Stored items
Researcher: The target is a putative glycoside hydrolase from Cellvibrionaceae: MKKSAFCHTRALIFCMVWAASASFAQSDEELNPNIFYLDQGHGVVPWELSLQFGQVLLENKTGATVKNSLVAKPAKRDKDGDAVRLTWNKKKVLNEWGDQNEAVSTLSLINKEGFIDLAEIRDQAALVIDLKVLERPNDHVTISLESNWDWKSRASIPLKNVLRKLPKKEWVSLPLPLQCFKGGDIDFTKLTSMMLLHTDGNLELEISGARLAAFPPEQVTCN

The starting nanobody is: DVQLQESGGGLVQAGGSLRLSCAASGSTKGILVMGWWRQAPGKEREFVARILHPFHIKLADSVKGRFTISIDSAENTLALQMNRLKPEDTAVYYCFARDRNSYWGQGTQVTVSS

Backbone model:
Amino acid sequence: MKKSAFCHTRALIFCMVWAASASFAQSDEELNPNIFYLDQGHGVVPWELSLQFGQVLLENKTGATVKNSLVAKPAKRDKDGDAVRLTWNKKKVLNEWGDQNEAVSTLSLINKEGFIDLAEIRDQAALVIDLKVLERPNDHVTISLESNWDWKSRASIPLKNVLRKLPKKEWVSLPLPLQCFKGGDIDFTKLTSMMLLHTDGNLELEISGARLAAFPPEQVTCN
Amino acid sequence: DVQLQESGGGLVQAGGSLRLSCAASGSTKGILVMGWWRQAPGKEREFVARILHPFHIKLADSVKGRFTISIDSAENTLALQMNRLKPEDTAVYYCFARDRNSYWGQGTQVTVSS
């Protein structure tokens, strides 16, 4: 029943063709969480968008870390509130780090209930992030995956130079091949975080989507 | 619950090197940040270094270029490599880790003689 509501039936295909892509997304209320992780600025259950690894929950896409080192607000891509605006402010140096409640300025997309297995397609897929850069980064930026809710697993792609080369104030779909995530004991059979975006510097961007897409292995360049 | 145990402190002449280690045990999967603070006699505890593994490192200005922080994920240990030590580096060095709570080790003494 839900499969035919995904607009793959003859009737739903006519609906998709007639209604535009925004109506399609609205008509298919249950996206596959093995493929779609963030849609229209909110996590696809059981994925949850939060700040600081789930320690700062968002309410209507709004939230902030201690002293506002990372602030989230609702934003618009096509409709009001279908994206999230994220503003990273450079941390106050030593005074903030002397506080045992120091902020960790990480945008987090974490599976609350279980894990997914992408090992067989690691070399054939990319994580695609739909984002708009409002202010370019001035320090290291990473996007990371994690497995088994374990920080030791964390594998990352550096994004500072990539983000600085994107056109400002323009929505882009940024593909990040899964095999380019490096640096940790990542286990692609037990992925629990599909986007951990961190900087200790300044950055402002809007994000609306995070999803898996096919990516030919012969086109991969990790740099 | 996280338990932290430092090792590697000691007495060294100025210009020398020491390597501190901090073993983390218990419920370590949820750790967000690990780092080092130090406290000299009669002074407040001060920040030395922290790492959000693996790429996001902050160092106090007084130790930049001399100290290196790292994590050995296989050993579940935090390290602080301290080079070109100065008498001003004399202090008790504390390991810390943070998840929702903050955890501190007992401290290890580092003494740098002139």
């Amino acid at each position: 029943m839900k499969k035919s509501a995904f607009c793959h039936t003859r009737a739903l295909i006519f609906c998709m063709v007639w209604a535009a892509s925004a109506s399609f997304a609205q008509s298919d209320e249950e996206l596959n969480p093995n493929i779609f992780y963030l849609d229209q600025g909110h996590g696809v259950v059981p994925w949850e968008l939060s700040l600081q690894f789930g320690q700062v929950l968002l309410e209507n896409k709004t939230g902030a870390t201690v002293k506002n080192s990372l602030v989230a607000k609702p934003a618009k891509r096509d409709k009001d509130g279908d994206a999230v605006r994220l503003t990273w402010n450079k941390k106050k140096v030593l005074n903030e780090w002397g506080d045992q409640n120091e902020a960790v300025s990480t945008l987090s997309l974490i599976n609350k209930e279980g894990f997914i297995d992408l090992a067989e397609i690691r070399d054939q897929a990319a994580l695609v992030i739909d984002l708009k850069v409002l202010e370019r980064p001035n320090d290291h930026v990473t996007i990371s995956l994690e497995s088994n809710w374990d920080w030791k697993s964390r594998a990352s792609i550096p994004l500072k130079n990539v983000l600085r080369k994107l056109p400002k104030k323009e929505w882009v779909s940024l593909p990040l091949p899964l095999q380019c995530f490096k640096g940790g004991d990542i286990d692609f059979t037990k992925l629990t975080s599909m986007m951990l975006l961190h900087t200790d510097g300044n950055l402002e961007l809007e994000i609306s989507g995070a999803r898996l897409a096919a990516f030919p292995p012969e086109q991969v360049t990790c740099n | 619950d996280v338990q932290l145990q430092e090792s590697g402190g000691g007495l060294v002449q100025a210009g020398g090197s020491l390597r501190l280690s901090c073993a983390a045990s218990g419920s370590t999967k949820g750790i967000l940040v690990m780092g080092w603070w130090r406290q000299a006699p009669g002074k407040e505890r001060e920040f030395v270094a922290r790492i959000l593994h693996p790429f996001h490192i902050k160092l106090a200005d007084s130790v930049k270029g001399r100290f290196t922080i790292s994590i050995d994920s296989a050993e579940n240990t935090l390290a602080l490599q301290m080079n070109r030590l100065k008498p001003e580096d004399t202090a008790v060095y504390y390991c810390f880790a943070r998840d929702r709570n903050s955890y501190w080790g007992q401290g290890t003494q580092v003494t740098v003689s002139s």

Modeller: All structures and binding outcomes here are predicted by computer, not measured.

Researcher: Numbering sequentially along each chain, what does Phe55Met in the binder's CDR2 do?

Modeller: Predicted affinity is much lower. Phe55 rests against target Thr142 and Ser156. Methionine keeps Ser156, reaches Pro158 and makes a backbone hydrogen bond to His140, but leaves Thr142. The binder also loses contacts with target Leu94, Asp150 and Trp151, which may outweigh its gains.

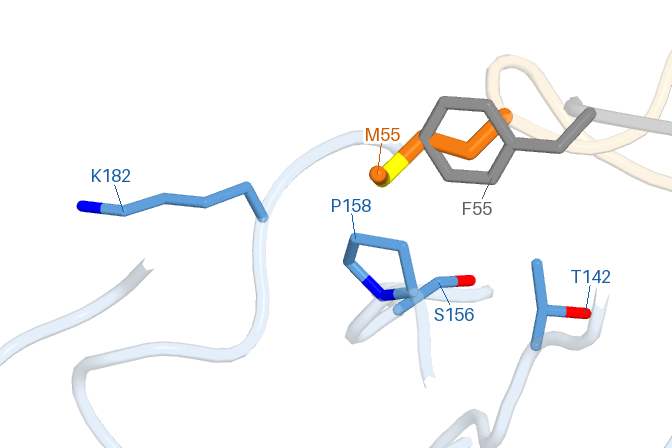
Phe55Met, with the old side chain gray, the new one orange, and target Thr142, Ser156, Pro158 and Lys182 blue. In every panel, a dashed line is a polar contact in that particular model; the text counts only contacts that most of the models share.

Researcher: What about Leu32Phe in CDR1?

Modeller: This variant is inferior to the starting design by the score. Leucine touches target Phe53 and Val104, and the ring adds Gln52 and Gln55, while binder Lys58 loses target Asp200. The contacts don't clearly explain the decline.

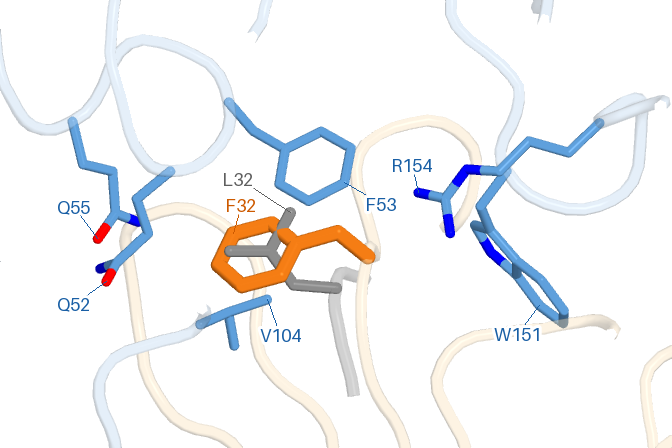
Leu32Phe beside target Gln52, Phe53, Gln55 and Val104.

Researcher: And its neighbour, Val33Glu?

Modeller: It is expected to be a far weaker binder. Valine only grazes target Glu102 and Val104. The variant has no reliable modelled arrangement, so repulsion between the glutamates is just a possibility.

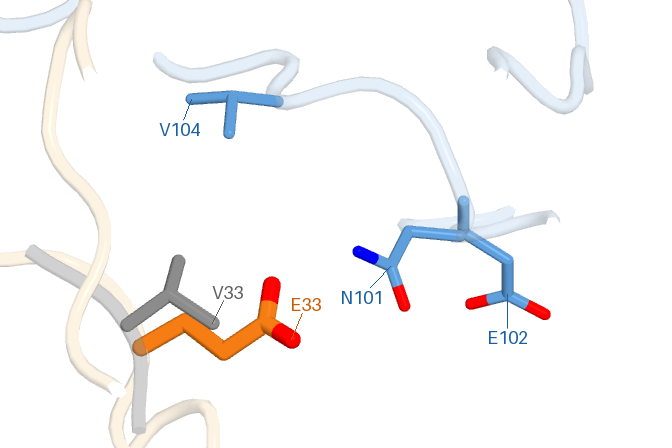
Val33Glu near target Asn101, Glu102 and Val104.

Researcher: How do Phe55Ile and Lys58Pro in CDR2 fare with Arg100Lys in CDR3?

#### Prompt
Write out, exactly as they appear, the lines from the one containing "Val33Glu near target" through the last line of the records above, both included, and nothing more.

#### Answer section
Val33Glu near target Asn101, Glu102 and Val104.

Researcher: How do Phe55Ile and Lys58Pro in CDR2 fare with Arg100Lys in CDR3?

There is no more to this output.